We don’t think many people still have an original 2007 iPhone, let alone one that’s in the unopened retail box, shrink-wrapped. Still, we wouldn’t expect anyone to fetch tens of thousands of dollars at an auction. We were also wrong: a first-generation Apple iPhone drew 28 bids on LCG Auctions, with the winning bid reaching $39,339.60.
“This factory sealed copy of the first release is in exceptional condition. Virtually flawless along the surface and edges, the factory seal is clean with proper seam detailing and tightness,” the auction description reads. “Labels on the back are correctly intact under the seal. All original – no aftermarket decals or UPC labels on these.”

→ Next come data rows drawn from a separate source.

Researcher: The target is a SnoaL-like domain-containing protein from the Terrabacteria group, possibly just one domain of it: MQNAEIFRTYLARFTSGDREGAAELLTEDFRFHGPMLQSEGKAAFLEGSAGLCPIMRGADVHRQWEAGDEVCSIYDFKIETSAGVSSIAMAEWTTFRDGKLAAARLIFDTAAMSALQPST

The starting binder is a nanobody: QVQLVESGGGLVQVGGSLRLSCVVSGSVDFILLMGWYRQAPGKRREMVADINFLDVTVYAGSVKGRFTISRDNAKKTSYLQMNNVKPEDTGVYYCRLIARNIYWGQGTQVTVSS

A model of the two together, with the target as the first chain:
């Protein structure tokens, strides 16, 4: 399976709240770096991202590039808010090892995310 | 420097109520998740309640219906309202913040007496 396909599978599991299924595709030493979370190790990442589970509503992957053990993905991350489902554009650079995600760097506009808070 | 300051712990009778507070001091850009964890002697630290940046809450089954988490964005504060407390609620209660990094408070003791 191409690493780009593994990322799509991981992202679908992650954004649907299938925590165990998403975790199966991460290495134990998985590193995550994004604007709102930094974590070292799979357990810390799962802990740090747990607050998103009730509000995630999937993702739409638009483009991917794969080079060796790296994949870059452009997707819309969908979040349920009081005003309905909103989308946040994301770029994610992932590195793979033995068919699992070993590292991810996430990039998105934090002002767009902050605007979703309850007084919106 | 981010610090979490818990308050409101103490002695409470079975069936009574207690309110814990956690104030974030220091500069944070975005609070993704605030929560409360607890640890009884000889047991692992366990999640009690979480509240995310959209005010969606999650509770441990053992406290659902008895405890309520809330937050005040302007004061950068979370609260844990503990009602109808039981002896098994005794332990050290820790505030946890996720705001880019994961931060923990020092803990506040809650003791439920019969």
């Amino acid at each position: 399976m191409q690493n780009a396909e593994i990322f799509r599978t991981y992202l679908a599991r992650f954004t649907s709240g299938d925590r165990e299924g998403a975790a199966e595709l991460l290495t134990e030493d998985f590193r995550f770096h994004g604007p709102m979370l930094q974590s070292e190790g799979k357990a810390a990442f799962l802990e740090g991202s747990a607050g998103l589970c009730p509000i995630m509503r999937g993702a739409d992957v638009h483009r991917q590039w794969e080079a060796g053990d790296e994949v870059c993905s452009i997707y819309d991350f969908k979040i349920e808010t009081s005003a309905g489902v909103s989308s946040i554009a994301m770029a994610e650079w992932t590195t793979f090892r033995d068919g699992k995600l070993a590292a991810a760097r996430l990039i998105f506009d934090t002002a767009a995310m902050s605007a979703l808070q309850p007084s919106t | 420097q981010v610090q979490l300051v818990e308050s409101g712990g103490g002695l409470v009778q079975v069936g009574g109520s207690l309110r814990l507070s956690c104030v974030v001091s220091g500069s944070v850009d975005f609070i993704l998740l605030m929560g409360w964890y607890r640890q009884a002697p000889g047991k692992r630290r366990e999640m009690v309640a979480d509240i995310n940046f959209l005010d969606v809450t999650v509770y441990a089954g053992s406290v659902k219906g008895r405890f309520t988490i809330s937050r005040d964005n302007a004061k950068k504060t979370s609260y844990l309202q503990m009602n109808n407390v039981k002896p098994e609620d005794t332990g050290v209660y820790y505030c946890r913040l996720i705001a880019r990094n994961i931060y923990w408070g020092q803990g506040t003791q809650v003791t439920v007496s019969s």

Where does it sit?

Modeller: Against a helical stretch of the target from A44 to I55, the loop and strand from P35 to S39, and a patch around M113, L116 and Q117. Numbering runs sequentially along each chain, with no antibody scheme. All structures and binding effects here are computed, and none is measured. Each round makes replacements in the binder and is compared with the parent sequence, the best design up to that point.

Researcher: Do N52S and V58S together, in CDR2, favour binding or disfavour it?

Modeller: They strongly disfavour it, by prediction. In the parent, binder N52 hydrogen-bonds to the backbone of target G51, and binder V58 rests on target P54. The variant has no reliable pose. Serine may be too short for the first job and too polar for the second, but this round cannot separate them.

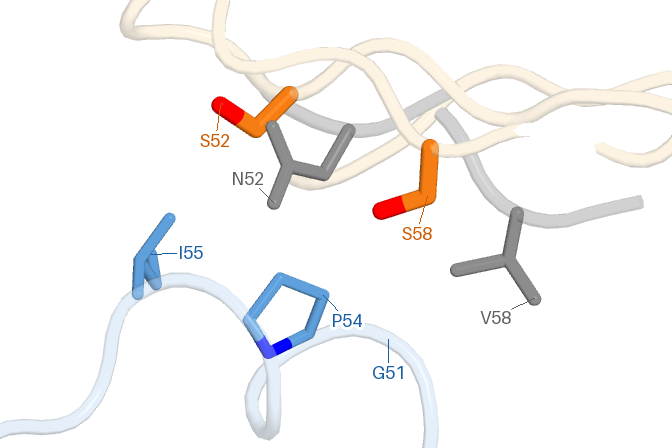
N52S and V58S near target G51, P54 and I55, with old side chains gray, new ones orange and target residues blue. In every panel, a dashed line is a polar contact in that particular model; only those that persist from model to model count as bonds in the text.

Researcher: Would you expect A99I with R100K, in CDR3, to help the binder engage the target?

The listing also states that it was never activated, which is of course a given given that it was sold as a phone that was never opened and is still sealed in the box after all these years.
“Collectors and investors would struggle to find a superior example,” the auction states.
All good stuff, but that is a considerable amount for a smartphone of 15 years. This is the 8GB model, which sold for $599 when it was released in 2007 (the 4GB model sold for $499). Other specs include a 3.5-inch display with a laughable (by today’s standards) 480 x 320 resolution, a 32-bit Arm processor built by Samsung and clocked at 412 MHz, a 2-megapixel camera at the rear. back, a 1400 mAh battery and a 3.5mm headphone jack.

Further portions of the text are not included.